Task item:
Copy out each line of the material below that holds the string "acid".

Dataset records:
◇ ◇ ◇ ◇

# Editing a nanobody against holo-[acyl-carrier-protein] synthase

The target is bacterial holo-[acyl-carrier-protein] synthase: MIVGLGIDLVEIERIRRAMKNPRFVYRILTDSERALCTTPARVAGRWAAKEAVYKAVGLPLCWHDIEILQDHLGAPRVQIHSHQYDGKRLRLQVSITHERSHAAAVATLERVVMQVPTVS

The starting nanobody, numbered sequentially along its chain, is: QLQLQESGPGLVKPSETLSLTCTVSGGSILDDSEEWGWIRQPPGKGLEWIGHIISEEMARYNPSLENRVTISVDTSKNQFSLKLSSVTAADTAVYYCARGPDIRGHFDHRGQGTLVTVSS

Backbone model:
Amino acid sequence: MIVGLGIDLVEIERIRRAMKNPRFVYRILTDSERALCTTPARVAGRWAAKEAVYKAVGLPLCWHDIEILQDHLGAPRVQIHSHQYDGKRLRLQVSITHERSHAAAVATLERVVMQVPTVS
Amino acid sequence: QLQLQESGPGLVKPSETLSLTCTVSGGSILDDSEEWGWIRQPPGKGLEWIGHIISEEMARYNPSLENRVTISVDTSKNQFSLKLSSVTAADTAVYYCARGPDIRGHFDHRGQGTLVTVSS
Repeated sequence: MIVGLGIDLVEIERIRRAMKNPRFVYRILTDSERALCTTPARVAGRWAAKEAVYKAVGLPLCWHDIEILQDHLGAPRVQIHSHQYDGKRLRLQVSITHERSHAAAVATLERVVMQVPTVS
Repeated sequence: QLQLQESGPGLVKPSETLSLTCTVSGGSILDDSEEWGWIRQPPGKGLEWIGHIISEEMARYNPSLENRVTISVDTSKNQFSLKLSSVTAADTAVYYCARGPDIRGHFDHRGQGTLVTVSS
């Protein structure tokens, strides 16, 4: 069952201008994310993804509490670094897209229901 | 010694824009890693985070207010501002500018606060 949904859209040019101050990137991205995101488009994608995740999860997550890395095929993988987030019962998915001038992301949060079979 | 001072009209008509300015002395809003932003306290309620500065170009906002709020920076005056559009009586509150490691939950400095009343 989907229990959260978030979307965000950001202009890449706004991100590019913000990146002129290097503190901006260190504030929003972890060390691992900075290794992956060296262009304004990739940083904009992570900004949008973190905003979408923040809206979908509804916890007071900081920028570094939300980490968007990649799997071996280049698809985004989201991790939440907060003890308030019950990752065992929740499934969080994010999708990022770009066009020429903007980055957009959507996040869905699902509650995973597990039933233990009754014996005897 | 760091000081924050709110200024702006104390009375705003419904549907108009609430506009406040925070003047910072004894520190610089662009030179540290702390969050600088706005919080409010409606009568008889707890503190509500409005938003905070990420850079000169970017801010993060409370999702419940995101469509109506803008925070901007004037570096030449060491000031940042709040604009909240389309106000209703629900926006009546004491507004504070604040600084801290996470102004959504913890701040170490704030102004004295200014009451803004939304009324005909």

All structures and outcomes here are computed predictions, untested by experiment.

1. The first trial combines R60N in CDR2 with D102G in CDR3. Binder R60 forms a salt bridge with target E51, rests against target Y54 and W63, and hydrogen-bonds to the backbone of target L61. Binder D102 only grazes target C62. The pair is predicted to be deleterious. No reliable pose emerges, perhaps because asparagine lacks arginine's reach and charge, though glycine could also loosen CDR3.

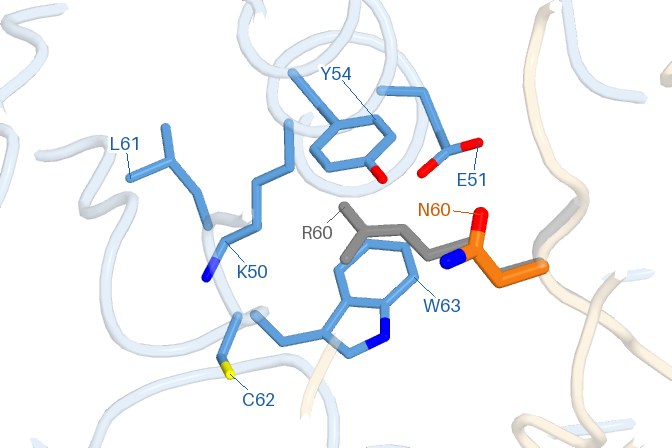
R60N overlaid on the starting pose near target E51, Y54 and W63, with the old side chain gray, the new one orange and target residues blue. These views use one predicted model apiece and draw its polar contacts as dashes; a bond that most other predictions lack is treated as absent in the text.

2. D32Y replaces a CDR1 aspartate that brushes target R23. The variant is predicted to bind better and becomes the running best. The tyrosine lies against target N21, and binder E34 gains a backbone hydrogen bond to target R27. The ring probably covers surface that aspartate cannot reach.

◇ ◇ ◇ ◇

Answer box:
Amino acid sequence: MIVGLGIDLVEIERIRRAMKNPRFVYRILTDSERALCTTPARVAGRWAAKEAVYKAVGLPLCWHDIEILQDHLGAPRVQIHSHQYDGKRLRLQVSITHERSHAAAVATLERVVMQVPTVS
Amino acid sequence: QLQLQESGPGLVKPSETLSLTCTVSGGSILDDSEEWGWIRQPPGKGLEWIGHIISEEMARYNPSLENRVTISVDTSKNQFSLKLSSVTAADTAVYYCARGPDIRGHFDHRGQGTLVTVSS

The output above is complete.